__WHAT IS BEING ASKED__
Below, some lines carry pictures; leave those pictures out and retype exactly the lines from the one with "E5W/M18D/D53S left predicted" through the one with "N37D was a poorer".
AVAILABLE RECORDS Start Marker
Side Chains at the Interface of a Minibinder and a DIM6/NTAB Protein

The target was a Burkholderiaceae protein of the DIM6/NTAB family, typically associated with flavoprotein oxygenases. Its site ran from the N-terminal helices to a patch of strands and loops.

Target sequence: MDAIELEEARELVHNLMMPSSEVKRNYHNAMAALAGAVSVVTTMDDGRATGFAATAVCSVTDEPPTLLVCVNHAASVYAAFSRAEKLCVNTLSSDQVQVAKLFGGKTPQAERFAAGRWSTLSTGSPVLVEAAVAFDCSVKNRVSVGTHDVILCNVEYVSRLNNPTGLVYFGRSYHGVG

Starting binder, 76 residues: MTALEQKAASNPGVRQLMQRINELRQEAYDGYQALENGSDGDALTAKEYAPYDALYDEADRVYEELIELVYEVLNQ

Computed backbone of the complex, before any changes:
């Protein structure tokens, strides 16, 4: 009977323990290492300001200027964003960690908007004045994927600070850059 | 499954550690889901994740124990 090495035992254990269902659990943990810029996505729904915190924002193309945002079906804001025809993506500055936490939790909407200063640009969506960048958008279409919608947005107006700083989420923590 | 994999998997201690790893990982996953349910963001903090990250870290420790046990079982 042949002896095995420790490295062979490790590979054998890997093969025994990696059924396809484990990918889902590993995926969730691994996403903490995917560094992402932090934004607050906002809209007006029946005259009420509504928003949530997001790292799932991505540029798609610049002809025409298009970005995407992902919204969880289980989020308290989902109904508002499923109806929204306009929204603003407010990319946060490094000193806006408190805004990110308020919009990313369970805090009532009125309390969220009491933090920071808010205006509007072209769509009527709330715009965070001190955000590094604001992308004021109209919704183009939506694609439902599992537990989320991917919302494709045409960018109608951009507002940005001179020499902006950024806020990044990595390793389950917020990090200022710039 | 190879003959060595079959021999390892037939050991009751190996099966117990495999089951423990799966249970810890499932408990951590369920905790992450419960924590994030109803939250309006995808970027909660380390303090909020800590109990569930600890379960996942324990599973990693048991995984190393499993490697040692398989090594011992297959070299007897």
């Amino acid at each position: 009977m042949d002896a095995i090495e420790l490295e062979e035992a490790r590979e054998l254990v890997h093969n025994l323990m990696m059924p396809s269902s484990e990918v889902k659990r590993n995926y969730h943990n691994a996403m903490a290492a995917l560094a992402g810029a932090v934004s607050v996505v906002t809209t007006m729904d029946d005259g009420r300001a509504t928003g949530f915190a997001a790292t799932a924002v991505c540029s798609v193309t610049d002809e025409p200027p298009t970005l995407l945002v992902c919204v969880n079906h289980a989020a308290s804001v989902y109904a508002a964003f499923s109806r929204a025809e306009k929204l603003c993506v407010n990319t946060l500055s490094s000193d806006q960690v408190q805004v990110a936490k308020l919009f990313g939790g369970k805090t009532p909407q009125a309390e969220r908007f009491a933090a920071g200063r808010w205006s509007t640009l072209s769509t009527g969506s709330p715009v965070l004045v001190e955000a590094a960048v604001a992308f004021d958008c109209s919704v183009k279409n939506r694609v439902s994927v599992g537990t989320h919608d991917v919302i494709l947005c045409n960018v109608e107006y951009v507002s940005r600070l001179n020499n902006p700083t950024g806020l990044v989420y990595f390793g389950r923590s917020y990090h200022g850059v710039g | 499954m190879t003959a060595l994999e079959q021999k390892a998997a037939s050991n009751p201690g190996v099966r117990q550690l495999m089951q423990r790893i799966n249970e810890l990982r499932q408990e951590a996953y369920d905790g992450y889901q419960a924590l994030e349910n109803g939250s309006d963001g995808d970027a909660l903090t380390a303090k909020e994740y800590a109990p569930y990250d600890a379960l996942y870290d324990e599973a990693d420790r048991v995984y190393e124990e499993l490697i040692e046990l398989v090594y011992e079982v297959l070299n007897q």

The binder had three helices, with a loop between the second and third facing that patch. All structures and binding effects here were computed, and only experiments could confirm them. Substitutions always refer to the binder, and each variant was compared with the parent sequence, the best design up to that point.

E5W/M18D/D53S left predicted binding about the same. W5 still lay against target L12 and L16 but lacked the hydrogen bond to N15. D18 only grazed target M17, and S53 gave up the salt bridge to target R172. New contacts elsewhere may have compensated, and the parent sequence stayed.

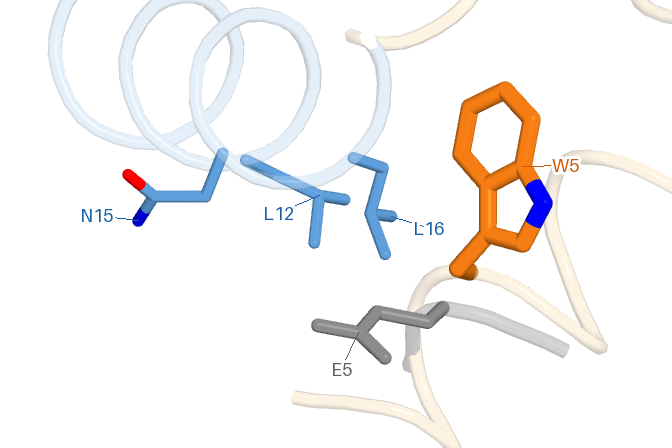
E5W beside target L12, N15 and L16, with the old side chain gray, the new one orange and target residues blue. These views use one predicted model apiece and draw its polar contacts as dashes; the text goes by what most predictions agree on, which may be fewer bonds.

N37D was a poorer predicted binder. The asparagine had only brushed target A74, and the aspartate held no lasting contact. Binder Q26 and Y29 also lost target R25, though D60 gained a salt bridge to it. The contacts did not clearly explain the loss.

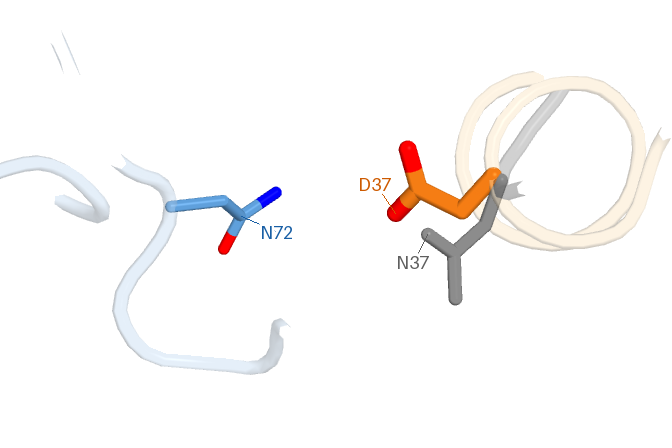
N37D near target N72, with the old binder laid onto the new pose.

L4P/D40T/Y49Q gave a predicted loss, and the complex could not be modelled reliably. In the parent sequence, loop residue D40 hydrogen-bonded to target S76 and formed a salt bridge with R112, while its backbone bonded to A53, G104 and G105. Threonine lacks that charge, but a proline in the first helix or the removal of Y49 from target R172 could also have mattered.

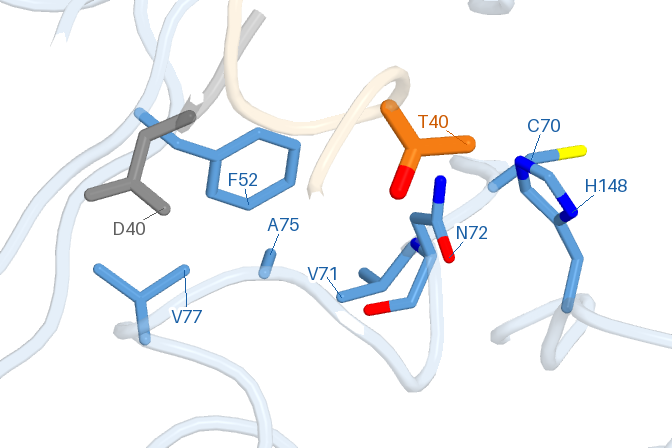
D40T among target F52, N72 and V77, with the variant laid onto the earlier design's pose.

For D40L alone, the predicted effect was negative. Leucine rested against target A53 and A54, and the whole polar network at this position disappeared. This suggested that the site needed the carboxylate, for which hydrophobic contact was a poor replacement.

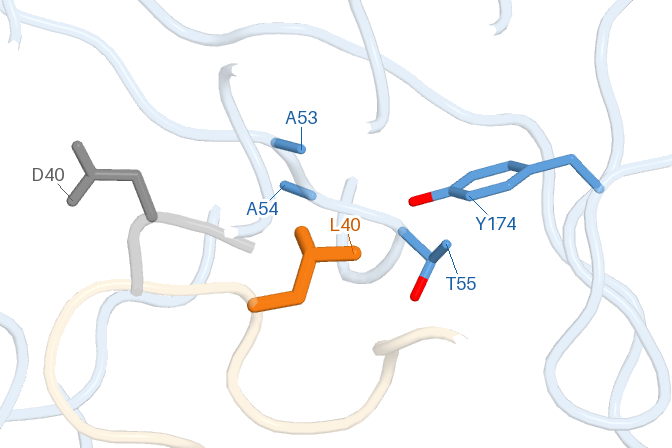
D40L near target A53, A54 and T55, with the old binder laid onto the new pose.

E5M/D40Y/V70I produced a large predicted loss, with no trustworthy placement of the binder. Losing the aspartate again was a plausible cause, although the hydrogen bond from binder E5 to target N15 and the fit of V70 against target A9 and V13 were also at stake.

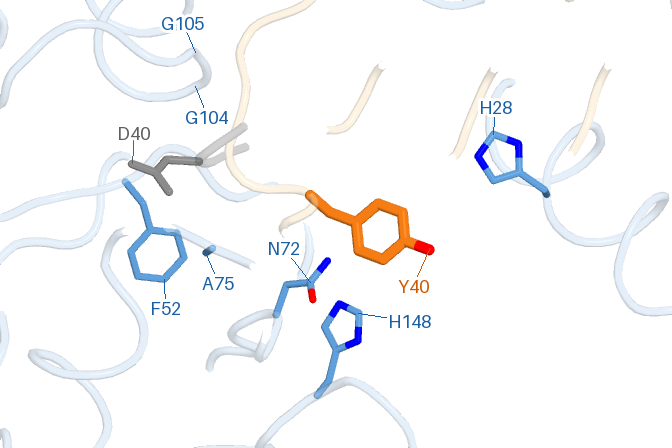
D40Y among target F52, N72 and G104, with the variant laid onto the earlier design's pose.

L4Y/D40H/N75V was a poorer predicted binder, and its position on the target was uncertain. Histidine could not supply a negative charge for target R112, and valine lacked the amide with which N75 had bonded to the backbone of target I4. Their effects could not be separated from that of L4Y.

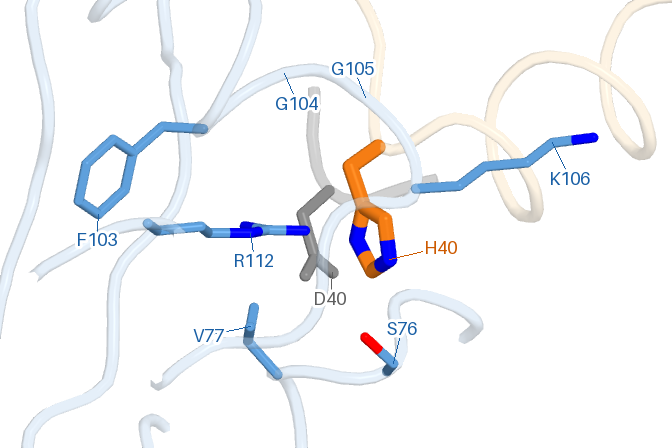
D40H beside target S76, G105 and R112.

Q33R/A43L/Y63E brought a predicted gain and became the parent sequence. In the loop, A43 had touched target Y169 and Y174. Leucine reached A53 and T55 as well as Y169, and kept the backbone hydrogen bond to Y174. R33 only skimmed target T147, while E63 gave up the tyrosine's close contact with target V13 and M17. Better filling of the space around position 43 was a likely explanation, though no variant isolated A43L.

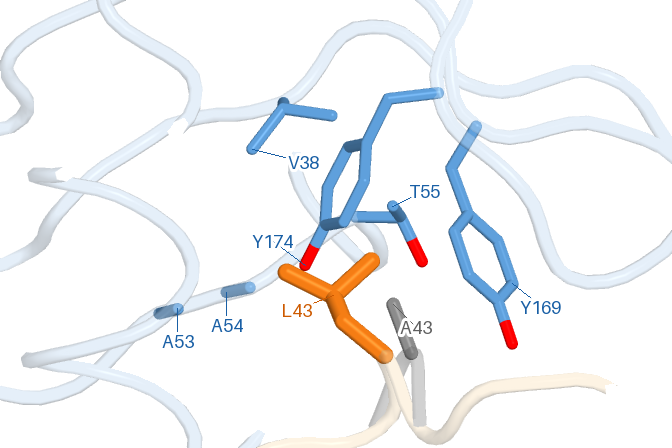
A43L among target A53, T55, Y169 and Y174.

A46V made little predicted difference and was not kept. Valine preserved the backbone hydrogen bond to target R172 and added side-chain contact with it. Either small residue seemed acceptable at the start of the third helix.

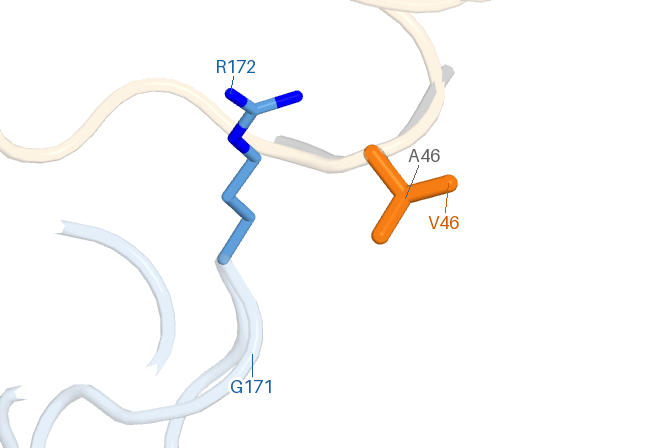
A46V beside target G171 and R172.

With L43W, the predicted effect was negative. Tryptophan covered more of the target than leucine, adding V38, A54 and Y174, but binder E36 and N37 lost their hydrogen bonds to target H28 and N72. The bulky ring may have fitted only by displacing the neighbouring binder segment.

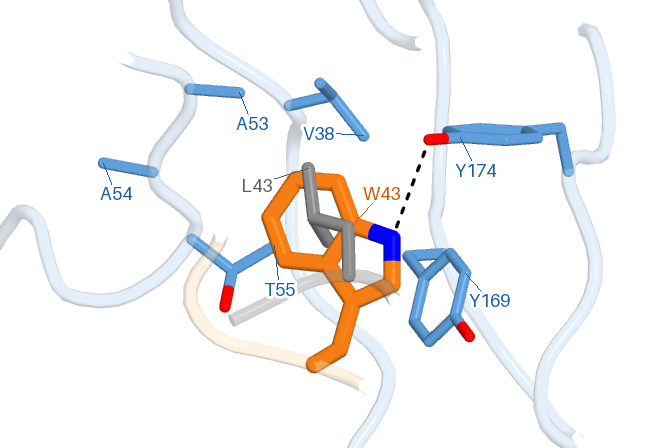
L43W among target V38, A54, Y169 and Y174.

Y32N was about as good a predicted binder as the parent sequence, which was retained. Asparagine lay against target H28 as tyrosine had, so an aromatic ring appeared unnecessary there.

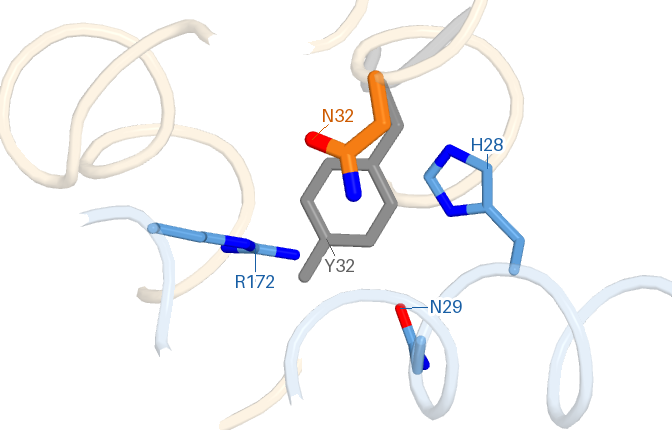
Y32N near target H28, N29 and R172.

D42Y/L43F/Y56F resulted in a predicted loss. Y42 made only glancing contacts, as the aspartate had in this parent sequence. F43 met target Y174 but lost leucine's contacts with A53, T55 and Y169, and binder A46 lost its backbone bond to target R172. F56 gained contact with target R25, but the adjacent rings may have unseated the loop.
AVAILABLE RECORDS End Marker
__OUTPUT FOR THIS EXERCISE__
E5W/M18D/D53S left predicted binding about the same. W5 still lay against target L12 and L16 but lacked the hydrogen bond to N15. D18 only grazed target M17, and S53 gave up the salt bridge to target R172. New contacts elsewhere may have compensated, and the parent sequence stayed.

E5W beside target L12, N15 and L16, with the old side chain gray, the new one orange and target residues blue. These views use one predicted model apiece and draw its polar contacts as dashes; the text goes by what most predictions agree on, which may be fewer bonds.

N37D was a poorer predicted binder. The asparagine had only brushed target A74, and the aspartate held no lasting contact. Binder Q26 and Y29 also lost target R25, though D60 gained a salt bridge to it. The contacts did not clearly explain the loss.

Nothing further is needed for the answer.